Assumptions and deviations

• Mixture model encoded as a binary covariate (MIX_PDI). Tsuji 2017’s NONMEM mixture model classifies each subject to one of two thrombocytopenia mechanisms (PDI or PDS) with a population probability FPOP_inhibit = 0.969. nlmixr2lib does not carry a mixture-model facility analogous to $MIXTURE, so the per-subject class assignment is exposed as a binary covariate MIX_PDI. For typical-value or single-mechanism simulation, set MIX_PDI = 1 (PDI) or 0 (PDS); for population-level mixture simulation, draw MIX_PDI ~ Bernoulli(0.969) per subject. The estimated class probability itself is recorded in the covariateData[[MIX_PDI]]$notes field and is not re-estimated here.
• One eta on composite CL, named to pair with lcl_nonren. Tsuji 2017 reports a single inter-individual variability term on the composite total CL ((CL_nonren + CL_renal x RF) x FAGE_CL x FSIZE_CL) rather than separate IIV on the renal and non-renal arms. To preserve that single-eta structure, the eta is applied as an outer multiplicative exp(etalcl_nonren) on the composite CL but is given the name etalcl_nonren so that checkModelConventions() finds a matching fixed-effect parameter. The eta is not specific to the non-renal arm; it acts on total CL.
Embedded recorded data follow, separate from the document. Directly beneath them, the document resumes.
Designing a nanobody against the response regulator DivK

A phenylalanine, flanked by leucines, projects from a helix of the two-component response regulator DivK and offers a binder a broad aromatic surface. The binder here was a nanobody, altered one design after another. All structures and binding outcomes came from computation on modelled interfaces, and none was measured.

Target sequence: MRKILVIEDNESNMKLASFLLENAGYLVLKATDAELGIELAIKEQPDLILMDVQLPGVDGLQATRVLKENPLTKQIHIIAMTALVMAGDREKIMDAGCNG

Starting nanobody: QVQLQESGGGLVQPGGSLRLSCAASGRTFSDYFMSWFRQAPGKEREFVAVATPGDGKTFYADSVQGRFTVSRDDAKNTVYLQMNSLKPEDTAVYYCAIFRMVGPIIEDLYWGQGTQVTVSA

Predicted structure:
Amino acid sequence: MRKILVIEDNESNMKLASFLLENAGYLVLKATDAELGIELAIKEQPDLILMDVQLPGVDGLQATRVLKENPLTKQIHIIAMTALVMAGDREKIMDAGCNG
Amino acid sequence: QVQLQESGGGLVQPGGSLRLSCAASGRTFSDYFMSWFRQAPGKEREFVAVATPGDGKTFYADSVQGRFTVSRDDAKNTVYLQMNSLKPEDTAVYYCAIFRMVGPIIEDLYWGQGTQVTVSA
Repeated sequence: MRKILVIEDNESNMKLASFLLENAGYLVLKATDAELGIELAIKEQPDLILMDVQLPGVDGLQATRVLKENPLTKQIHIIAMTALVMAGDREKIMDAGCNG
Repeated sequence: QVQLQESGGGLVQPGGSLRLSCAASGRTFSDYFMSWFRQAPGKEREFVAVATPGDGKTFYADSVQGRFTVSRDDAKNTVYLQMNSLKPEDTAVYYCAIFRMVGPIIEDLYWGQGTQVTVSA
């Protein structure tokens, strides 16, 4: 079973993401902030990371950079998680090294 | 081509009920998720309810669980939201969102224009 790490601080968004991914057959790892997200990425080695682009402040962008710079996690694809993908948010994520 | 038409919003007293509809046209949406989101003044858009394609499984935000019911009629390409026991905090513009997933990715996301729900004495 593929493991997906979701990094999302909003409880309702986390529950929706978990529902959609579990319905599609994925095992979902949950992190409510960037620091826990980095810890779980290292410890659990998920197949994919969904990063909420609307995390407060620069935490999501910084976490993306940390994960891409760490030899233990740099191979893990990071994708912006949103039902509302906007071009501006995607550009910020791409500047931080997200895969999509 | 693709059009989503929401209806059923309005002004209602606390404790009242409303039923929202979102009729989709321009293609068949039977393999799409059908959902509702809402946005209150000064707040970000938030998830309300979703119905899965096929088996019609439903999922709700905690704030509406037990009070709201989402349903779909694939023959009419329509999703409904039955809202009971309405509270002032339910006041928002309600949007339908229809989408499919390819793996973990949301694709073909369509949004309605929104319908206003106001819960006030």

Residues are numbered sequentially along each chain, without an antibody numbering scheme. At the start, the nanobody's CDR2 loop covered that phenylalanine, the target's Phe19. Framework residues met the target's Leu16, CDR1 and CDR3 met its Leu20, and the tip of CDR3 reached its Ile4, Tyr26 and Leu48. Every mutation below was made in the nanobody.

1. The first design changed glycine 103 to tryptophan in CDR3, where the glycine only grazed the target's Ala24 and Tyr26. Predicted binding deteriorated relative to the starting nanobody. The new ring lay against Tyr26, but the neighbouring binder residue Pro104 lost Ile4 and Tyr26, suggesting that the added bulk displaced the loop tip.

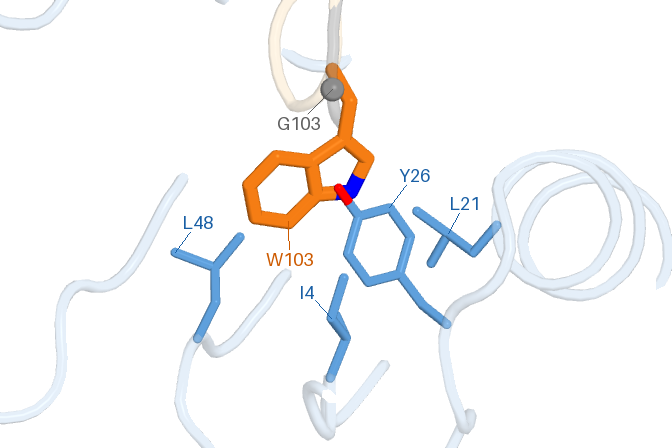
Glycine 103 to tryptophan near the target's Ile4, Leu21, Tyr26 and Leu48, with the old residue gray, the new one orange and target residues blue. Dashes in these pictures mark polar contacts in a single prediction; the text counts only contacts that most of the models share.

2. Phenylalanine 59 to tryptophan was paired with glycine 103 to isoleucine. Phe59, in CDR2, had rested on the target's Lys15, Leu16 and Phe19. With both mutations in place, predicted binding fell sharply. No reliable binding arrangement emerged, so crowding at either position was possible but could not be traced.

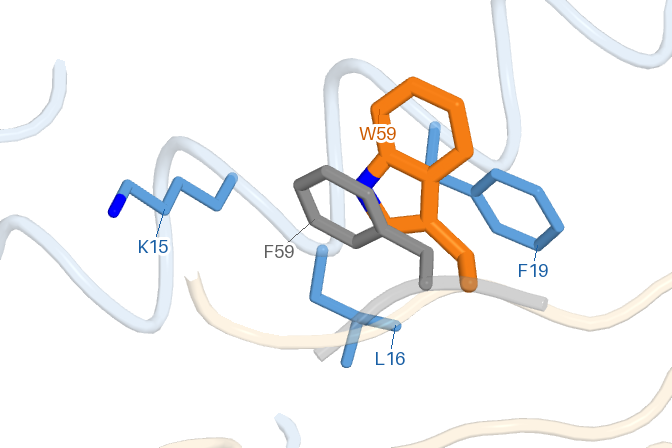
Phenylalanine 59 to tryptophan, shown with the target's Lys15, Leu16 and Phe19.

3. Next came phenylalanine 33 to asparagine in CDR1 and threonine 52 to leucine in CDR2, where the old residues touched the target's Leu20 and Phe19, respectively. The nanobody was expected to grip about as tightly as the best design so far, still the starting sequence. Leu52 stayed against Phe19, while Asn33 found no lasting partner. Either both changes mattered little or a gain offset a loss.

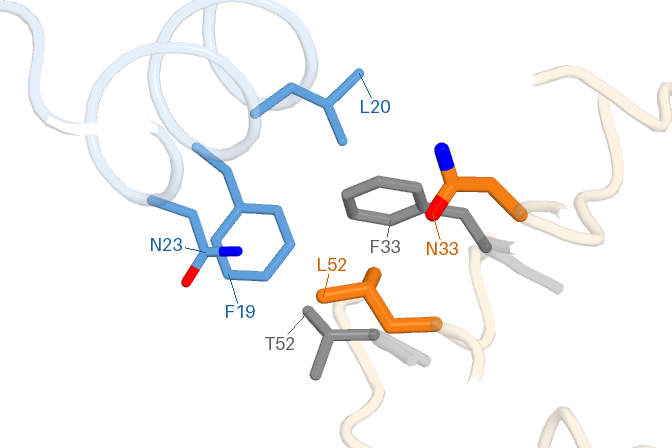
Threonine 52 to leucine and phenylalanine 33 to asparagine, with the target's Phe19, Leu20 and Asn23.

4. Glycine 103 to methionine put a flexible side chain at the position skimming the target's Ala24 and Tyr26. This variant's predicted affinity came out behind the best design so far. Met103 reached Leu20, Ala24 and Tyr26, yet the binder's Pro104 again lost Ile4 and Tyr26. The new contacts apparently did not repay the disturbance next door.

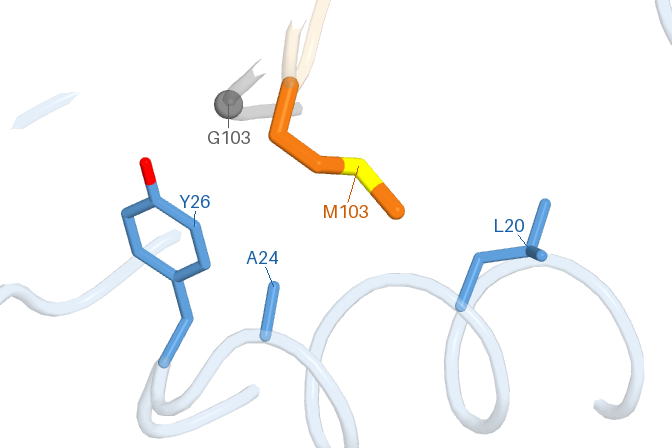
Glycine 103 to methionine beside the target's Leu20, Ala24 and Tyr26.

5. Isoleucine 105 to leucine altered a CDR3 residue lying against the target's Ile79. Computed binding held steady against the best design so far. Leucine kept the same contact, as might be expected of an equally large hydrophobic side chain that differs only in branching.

• Multiplicative log-normal IIV on negative-valued gamma. The feedback exponent gamma_pd = -0.187 is negative on the linear scale. The reported BSV (0.307 = sqrt(NONMEM OMEGA)) is interpreted here as the SD on the log-eta scale of a multiplicative model gamma_i = gamma_pd x exp(eta), which preserves the sign across the population (90% interval -0.31 to -0.11). An additive eta on the linear scale (gamma_i = gamma_pd + eta) would let some subjects flip the feedback direction, which is not physiologically meaningful for the negative-gamma convention used by Tsuji, Sasaki and Boak.
• Feedback ratio orientation. The paper reports gamma with a negative sign and notes the absolute value (Discussion: “feedback parameter (gamma) with an absolute value … were 113 h, 0.187 and 206 000 ul-1”). The feedback factor used here, (circ / PLTZERO)^gamma, with negative gamma gives FBACK > 1 when platelet count drops below baseline, matching the intended compensatory feedback. Friberg 2002 uses the inverse ratio with positive gamma; the two are mathematically equivalent.
• Pediatric RF assignment. Four pediatric patients aged 1, 5, 8 and 13 years were assigned RF = 0.5 by the authors (Methods, paragraph after Equation 5). To reproduce that handling at simulation time, supply a CRCL value that yields RF = 0.5 for those subjects, e.g., CRCL = 50 x (WT / 70)^0.75.
• CrCl input convention. CRCL is carried as the raw Cockcroft-Gault value in mL/min (not BSA-normalized mL/min/1.73 m^2). The model internally allometric-standardizes to 70 kg before normalizing to the 100 mL/min/70 kg reference per Tsuji 2017 Methods Equation 5. This matches the precedent set by Jonckheere_2019_cefepime.R and Delattre_2010_amikacin.R for the same paper-reported quantity.
• Compartment naming follows the Friberg paclitaxel convention. The proliferating-platelet compartment uses the canonical precursor1 name, the three platelet maturation transit compartments use precursor2, precursor3 and precursor4, and the circulating-platelet compartment uses circ (matching Friberg_2002_paclitaxel.R). circ is not in the canonical compartment register, so checkModelConventions() reports one warning that is shared with the Friberg reference model and accepted on that basis.
• Observed-data NCA not reproduced. Tsuji 2017 does not report a raw observed-data NCA in either the main paper or the discussion. The PKNCA block above is an exercise of the simulated steady-state interval, not a cross-validation against published NCA numbers, so the table is exploratory rather than a fit-quality check.